11 + 4 = 15 So √x + √y = approximately 3.xx + 2 = 5.xx (something greater than 5)
1 + 14 = 15 So √x + √y = approximately 1 + 3.xx = 4.xx (something less than 5)
So, yes, there are multiple possible answers and Statement 1 is insufficient.
For Statement 2 we could do something similar.
We could use x = 1 and y = 36. So √x + √y = 1 + 6 = 7
Or we could use x = 4 and y = 9. So √x + √y = 2 + 3 = 5
So Statement 2 is insufficient.
Now comes the key part. We have to determine whether we can find the answer by combining the statements, and to do that you have to see something specific. What you need to see is the following.
(√x + √y)² = x + 2√xy + y
That's the same as (x + y) + (2√xy).
We know from Statement 1 that x + y = 15, and from Statement 2 that √xy = 6.
So (x + y) + (2√xy) = 15 + 12 = 27, and we have our answer. Since (√x + √y)² = 27, √x + √y = √27.
You actually don't need to calculate all the way to √27, by the way. Once you notice that (√x + √y)² = x + 2√xy + y, and realize that the two statements give you the values of x + y and 2√xy, you are done.
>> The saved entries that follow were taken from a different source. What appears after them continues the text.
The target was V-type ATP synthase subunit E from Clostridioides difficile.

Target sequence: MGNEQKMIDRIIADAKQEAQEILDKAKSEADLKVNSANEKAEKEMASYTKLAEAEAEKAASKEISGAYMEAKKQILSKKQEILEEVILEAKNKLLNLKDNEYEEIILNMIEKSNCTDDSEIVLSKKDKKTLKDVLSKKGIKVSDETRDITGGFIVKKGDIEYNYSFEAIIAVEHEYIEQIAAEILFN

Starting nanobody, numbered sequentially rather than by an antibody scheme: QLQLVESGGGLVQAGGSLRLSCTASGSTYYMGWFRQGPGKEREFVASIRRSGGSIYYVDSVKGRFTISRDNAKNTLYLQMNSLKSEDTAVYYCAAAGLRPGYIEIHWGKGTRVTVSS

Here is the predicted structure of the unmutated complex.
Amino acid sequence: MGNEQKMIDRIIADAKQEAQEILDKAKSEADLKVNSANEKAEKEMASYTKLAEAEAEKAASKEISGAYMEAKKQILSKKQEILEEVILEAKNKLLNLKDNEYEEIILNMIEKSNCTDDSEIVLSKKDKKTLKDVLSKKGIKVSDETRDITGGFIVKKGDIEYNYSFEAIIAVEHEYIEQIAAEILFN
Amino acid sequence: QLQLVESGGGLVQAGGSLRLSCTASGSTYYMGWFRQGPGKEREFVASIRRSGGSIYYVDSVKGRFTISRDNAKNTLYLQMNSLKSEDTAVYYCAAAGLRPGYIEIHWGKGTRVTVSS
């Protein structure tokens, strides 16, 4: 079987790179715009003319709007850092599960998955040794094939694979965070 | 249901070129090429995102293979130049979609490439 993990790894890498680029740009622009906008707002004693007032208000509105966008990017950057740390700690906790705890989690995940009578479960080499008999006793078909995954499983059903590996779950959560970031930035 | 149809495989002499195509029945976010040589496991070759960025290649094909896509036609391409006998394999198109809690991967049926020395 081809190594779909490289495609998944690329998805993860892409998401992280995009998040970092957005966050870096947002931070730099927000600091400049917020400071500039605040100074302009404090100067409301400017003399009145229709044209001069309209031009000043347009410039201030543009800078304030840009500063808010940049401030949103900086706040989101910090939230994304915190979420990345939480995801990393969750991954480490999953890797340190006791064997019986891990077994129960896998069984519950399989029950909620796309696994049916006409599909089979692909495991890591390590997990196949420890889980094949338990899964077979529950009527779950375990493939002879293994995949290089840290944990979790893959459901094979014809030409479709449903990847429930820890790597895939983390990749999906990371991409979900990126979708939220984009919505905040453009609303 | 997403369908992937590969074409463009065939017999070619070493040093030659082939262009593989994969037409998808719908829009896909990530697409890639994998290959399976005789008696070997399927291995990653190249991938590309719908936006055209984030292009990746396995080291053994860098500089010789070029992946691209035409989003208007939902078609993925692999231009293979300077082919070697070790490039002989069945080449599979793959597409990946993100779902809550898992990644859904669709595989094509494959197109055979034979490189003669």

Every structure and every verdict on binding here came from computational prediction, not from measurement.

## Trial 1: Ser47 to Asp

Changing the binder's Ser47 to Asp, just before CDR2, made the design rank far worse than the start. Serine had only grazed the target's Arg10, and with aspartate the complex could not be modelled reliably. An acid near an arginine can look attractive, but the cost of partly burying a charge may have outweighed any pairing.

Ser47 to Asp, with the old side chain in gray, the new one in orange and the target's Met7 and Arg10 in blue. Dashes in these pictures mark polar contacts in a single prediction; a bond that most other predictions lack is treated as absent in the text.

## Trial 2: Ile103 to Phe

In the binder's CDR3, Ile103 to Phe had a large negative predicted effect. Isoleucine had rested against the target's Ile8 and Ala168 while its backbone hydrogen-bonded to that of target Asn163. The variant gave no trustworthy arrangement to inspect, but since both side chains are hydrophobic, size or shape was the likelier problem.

So combined the statements provide sufficient information and the correct answer is
C.
That explanation may seem long, but it's full of explanatory stuff, and actually, getting the answer takes just quickly plugging in some numbers or otherwise determining that neither statement is sufficient alone and then seeing that (√x + √y)² = x + 2√xy + y.